Each line of the data has to be transcribed exactly.

─── Data records ───

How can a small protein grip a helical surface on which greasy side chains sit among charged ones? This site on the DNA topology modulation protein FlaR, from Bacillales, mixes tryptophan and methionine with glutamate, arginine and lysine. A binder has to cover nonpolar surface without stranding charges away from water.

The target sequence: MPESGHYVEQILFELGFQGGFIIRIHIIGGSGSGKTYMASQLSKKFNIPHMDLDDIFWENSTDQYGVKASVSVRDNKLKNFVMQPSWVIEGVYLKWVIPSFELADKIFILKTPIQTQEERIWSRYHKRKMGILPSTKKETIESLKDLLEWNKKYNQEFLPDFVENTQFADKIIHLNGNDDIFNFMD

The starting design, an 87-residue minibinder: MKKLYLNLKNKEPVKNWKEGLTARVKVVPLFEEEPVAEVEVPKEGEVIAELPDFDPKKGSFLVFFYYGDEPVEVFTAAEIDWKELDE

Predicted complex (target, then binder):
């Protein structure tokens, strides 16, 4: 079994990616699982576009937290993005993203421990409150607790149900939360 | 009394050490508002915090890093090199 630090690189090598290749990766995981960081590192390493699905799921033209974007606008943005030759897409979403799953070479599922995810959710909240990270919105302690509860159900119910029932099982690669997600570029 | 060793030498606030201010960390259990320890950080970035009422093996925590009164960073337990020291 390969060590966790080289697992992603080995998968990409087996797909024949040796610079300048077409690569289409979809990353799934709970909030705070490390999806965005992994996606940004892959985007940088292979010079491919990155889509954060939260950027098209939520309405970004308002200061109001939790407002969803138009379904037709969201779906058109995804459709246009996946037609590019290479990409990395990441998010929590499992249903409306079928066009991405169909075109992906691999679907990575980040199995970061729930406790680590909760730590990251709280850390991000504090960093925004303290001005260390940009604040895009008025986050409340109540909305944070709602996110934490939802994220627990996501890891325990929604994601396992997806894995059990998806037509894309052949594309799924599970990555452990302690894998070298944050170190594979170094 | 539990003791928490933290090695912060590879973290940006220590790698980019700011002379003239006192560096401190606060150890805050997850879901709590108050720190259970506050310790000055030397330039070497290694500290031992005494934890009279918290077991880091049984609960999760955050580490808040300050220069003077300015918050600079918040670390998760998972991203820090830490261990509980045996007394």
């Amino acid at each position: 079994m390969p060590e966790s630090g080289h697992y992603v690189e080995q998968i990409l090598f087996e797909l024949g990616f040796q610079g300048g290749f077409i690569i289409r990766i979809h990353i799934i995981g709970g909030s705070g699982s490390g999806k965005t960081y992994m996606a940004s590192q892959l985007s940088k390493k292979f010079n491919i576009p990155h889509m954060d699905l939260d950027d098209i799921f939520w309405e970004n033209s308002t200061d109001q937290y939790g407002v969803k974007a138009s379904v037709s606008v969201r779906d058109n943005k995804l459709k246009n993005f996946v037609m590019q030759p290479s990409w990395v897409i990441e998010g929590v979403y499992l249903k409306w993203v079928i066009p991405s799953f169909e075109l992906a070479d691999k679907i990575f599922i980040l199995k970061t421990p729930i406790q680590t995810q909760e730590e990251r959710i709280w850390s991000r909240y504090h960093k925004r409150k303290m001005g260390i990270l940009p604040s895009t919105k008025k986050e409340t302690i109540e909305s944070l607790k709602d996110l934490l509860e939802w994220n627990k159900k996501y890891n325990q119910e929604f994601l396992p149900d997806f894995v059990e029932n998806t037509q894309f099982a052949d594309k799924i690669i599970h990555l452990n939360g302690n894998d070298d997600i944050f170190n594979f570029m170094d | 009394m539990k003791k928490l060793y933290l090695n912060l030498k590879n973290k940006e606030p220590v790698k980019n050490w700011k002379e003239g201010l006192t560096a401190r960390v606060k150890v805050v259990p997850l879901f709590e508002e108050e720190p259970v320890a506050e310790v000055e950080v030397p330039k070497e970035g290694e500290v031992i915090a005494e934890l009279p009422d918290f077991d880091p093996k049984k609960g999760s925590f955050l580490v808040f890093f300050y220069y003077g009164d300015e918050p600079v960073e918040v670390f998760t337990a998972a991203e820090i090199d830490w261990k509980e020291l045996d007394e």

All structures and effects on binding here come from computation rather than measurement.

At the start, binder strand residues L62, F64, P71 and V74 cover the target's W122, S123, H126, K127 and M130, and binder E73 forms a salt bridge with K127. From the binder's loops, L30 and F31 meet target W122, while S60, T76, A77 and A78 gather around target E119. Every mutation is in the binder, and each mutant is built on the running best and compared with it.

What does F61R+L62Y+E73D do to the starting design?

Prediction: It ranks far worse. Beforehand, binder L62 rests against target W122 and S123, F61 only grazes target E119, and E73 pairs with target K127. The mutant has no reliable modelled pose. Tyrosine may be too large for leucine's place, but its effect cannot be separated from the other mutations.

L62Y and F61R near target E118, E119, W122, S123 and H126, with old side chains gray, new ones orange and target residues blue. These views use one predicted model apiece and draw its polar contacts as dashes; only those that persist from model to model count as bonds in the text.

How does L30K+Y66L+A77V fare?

───

Result below:
How can a small protein grip a helical surface on which greasy side chains sit among charged ones? This site on the DNA topology modulation protein FlaR, from Bacillales, mixes tryptophan and methionine with glutamate, arginine and lysine. A binder has to cover nonpolar surface without stranding charges away from water.

The target sequence: MPESGHYVEQILFELGFQGGFIIRIHIIGGSGSGKTYMASQLSKKFNIPHMDLDDIFWENSTDQYGVKASVSVRDNKLKNFVMQPSWVIEGVYLKWVIPSFELADKIFILKTPIQTQEERIWSRYHKRKMGILPSTKKETIESLKDLLEWNKKYNQEFLPDFVENTQFADKIIHLNGNDDIFNFMD

The starting design, an 87-residue minibinder: MKKLYLNLKNKEPVKNWKEGLTARVKVVPLFEEEPVAEVEVPKEGEVIAELPDFDPKKGSFLVFFYYGDEPVEVFTAAEIDWKELDE

Predicted complex (target, then binder):
């Protein structure tokens, strides 16, 4: 079994990616699982576009937290993005993203421990409150607790149900939360 | 009394050490508002915090890093090199 630090690189090598290749990766995981960081590192390493699905799921033209974007606008943005030759897409979403799953070479599922995810959710909240990270919105302690509860159900119910029932099982690669997600570029 | 060793030498606030201010960390259990320890950080970035009422093996925590009164960073337990020291 390969060590966790080289697992992603080995998968990409087996797909024949040796610079300048077409690569289409979809990353799934709970909030705070490390999806965005992994996606940004892959985007940088292979010079491919990155889509954060939260950027098209939520309405970004308002200061109001939790407002969803138009379904037709969201779906058109995804459709246009996946037609590019290479990409990395990441998010929590499992249903409306079928066009991405169909075109992906691999679907990575980040199995970061729930406790680590909760730590990251709280850390991000504090960093925004303290001005260390940009604040895009008025986050409340109540909305944070709602996110934490939802994220627990996501890891325990929604994601396992997806894995059990998806037509894309052949594309799924599970990555452990302690894998070298944050170190594979170094 | 539990003791928490933290090695912060590879973290940006220590790698980019700011002379003239006192560096401190606060150890805050997850879901709590108050720190259970506050310790000055030397330039070497290694500290031992005494934890009279918290077991880091049984609960999760955050580490808040300050220069003077300015918050600079918040670390998760998972991203820090830490261990509980045996007394």
């Amino acid at each position: 079994m390969p060590e966790s630090g080289h697992y992603v690189e080995q998968i990409l090598f087996e797909l024949g990616f040796q610079g300048g290749f077409i690569i289409r990766i979809h990353i799934i995981g709970g909030s705070g699982s490390g999806k965005t960081y992994m996606a940004s590192q892959l985007s940088k390493k292979f010079n491919i576009p990155h889509m954060d699905l939260d950027d098209i799921f939520w309405e970004n033209s308002t200061d109001q937290y939790g407002v969803k974007a138009s379904v037709s606008v969201r779906d058109n943005k995804l459709k246009n993005f996946v037609m590019q030759p290479s990409w990395v897409i990441e998010g929590v979403y499992l249903k409306w993203v079928i066009p991405s799953f169909e075109l992906a070479d691999k679907i990575f599922i980040l199995k970061t421990p729930i406790q680590t995810q909760e730590e990251r959710i709280w850390s991000r909240y504090h960093k925004r409150k303290m001005g260390i990270l940009p604040s895009t919105k008025k986050e409340t302690i109540e909305s944070l607790k709602d996110l934490l509860e939802w994220n627990k159900k996501y890891n325990q119910e929604f994601l396992p149900d997806f894995v059990e029932n998806t037509q894309f099982a052949d594309k799924i690669i599970h990555l452990n939360g302690n894998d070298d997600i944050f170190n594979f570029m170094d | 009394m539990k003791k928490l060793y933290l090695n912060l030498k590879n973290k940006e606030p220590v790698k980019n050490w700011k002379e003239g201010l006192t560096a401190r960390v606060k150890v805050v259990p997850l879901f709590e508002e108050e720190p259970v320890a506050e310790v000055e950080v030397p330039k070497e970035g290694e500290v031992i915090a005494e934890l009279p009422d918290f077991d880091p093996k049984k609960g999760s925590f955050l580490v808040f890093f300050y220069y003077g009164d300015e918050p600079v960073e918040v670390f998760t337990a998972a991203e820090i090199d830490w261990k509980e020291l045996d007394e």

All structures and effects on binding here come from computation rather than measurement.

At the start, binder strand residues L62, F64, P71 and V74 cover the target's W122, S123, H126, K127 and M130, and binder E73 forms a salt bridge with K127. From the binder's loops, L30 and F31 meet target W122, while S60, T76, A77 and A78 gather around target E119. Every mutation is in the binder, and each mutant is built on the running best and compared with it.

What does F61R+L62Y+E73D do to the starting design?

Prediction: It ranks far worse. Beforehand, binder L62 rests against target W122 and S123, F61 only grazes target E119, and E73 pairs with target K127. The mutant has no reliable modelled pose. Tyrosine may be too large for leucine's place, but its effect cannot be separated from the other mutations.

L62Y and F61R near target E118, E119, W122, S123 and H126, with old side chains gray, new ones orange and target residues blue. These views use one predicted model apiece and draw its polar contacts as dashes; only those that persist from model to model count as bonds in the text.

How does L30K+Y66L+A77V fare?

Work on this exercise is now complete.